(Data items)
+++++

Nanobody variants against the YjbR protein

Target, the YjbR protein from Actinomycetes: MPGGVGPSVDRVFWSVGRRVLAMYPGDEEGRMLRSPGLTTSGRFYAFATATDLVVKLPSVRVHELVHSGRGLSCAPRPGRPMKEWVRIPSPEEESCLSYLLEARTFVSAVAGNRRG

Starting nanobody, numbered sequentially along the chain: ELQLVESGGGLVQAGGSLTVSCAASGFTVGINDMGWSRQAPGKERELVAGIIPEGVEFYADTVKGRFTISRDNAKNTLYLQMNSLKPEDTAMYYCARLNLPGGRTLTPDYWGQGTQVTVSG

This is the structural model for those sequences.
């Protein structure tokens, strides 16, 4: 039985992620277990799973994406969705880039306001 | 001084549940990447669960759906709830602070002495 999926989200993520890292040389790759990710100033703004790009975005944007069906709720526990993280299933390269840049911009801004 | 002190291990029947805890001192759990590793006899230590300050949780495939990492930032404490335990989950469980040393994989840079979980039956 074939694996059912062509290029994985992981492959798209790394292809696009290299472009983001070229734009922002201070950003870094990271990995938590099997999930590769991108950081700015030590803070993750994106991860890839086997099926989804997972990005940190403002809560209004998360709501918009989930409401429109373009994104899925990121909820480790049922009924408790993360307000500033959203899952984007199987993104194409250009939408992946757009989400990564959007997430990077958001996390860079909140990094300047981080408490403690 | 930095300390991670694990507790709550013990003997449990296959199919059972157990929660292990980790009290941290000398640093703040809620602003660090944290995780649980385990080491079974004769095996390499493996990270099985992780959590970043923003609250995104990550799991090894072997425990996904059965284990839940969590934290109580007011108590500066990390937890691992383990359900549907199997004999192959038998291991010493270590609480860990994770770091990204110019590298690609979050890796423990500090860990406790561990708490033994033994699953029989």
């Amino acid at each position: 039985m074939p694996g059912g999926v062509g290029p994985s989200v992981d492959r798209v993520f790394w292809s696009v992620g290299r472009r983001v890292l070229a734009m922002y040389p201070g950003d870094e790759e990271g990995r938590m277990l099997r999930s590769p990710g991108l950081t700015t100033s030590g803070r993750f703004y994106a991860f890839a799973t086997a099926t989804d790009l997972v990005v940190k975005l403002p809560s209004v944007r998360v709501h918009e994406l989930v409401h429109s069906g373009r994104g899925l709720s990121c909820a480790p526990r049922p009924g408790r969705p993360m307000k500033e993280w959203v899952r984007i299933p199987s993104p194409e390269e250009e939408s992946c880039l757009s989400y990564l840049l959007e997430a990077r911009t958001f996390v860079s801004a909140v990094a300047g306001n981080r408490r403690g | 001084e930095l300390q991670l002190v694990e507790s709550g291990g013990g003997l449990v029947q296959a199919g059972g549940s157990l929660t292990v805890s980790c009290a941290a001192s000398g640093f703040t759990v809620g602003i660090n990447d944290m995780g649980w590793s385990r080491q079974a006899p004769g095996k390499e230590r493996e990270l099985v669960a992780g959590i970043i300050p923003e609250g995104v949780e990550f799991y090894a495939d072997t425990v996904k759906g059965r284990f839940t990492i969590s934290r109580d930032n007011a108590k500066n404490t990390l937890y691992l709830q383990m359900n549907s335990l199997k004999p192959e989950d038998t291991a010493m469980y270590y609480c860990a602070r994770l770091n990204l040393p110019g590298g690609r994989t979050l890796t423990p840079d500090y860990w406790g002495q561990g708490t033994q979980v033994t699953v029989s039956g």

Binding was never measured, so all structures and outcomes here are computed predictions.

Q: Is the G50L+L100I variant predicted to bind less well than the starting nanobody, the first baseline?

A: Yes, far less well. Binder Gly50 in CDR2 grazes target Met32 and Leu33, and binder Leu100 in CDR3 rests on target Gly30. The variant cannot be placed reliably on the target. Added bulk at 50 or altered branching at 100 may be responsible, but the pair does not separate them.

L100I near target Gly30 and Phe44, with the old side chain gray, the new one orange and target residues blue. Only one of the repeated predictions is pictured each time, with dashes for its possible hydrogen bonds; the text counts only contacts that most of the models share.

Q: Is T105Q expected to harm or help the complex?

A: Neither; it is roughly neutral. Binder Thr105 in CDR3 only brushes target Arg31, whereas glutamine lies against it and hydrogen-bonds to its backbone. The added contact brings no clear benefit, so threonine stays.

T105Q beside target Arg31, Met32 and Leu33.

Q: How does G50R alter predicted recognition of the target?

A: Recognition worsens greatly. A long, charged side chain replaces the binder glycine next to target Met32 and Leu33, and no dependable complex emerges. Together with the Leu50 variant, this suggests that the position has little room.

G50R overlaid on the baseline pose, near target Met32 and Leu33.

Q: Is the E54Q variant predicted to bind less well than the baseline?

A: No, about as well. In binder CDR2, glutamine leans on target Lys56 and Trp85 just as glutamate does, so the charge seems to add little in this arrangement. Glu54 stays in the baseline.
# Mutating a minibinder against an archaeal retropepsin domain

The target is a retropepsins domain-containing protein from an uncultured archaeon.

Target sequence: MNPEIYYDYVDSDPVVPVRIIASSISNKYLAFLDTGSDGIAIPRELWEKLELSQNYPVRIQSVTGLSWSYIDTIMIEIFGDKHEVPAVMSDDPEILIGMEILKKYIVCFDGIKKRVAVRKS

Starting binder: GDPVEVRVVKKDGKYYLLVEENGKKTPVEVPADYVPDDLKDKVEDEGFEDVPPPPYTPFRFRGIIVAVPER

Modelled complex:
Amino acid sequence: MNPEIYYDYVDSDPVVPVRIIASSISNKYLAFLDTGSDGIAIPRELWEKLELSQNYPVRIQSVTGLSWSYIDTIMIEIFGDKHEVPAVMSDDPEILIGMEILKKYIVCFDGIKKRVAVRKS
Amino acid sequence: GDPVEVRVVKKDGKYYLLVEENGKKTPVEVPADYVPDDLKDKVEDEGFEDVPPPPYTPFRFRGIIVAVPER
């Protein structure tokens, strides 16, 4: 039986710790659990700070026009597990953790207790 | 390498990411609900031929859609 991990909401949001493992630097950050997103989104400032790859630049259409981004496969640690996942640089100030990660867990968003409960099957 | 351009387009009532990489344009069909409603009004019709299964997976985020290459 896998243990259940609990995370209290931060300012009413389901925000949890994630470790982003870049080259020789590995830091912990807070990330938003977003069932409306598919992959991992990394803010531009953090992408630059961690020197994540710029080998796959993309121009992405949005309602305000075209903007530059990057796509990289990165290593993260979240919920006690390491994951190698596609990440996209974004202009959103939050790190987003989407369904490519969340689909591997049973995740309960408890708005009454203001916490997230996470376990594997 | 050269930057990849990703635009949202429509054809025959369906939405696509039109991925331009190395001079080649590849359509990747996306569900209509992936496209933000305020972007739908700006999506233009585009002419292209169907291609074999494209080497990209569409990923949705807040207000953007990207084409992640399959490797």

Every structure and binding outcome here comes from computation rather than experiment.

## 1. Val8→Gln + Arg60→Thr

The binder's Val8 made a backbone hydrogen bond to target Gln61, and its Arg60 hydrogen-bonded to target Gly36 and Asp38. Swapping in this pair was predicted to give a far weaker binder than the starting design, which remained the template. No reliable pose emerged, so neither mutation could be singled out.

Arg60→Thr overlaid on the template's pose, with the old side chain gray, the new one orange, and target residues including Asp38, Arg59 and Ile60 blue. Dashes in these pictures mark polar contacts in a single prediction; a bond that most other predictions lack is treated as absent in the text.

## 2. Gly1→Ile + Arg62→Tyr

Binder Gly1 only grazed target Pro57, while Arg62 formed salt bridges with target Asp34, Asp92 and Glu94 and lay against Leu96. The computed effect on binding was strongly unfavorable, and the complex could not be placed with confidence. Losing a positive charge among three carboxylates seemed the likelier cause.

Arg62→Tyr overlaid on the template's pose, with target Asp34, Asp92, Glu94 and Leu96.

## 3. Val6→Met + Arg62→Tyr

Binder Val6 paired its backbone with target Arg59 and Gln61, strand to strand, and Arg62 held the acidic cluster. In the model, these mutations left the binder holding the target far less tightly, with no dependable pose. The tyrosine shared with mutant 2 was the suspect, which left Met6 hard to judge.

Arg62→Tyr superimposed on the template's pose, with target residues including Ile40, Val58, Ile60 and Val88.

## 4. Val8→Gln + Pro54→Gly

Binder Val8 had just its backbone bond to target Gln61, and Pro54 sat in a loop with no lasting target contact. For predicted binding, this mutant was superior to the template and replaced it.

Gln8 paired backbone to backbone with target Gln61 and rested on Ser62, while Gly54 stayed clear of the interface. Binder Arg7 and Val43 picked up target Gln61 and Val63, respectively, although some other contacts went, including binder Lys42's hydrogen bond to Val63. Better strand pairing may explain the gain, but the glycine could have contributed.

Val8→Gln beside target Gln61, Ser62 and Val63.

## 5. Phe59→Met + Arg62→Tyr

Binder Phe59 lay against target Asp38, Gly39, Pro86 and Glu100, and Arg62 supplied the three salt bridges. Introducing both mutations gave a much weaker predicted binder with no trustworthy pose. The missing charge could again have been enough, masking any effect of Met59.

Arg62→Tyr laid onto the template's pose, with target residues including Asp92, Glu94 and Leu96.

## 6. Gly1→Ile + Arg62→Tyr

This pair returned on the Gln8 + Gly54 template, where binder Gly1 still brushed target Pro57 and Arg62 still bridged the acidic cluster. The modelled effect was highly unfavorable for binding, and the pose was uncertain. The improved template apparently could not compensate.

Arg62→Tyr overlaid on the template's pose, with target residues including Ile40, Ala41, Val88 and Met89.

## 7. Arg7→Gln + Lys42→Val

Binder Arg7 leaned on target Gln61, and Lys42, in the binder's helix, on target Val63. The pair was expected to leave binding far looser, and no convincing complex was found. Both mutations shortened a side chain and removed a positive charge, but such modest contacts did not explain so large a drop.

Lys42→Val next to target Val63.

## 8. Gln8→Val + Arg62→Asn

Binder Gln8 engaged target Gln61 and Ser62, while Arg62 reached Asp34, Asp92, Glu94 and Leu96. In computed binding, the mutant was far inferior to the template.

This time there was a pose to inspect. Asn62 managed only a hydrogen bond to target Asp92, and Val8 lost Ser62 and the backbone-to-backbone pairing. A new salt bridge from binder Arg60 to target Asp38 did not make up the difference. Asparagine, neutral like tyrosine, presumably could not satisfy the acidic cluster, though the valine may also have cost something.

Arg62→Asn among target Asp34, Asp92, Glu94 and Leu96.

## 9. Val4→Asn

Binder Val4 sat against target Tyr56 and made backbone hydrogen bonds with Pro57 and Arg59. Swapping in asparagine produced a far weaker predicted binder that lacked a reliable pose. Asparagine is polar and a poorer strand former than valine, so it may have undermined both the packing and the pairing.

+++++

▶ _Aim of the exercise_
From the entries above, write out only the lines starting at the line that holds "Binder Phe59 lay" and ending at the line that holds "Arg62→Tyr overlaid on the template's pose, with target residues", keeping both and matching them exactly.

▶ _Result of this task_
Binder Phe59 lay against target Asp38, Gly39, Pro86 and Glu100, and Arg62 supplied the three salt bridges. Introducing both mutations gave a much weaker predicted binder with no trustworthy pose. The missing charge could again have been enough, masking any effect of Met59.

Arg62→Tyr laid onto the template's pose, with target residues including Asp92, Glu94 and Leu96.

## 6. Gly1→Ile + Arg62→Tyr

This pair returned on the Gln8 + Gly54 template, where binder Gly1 still brushed target Pro57 and Arg62 still bridged the acidic cluster. The modelled effect was highly unfavorable for binding, and the pose was uncertain. The improved template apparently could not compensate.

Arg62→Tyr overlaid on the template's pose, with target residues including Ile40, Ala41, Val88 and Met89.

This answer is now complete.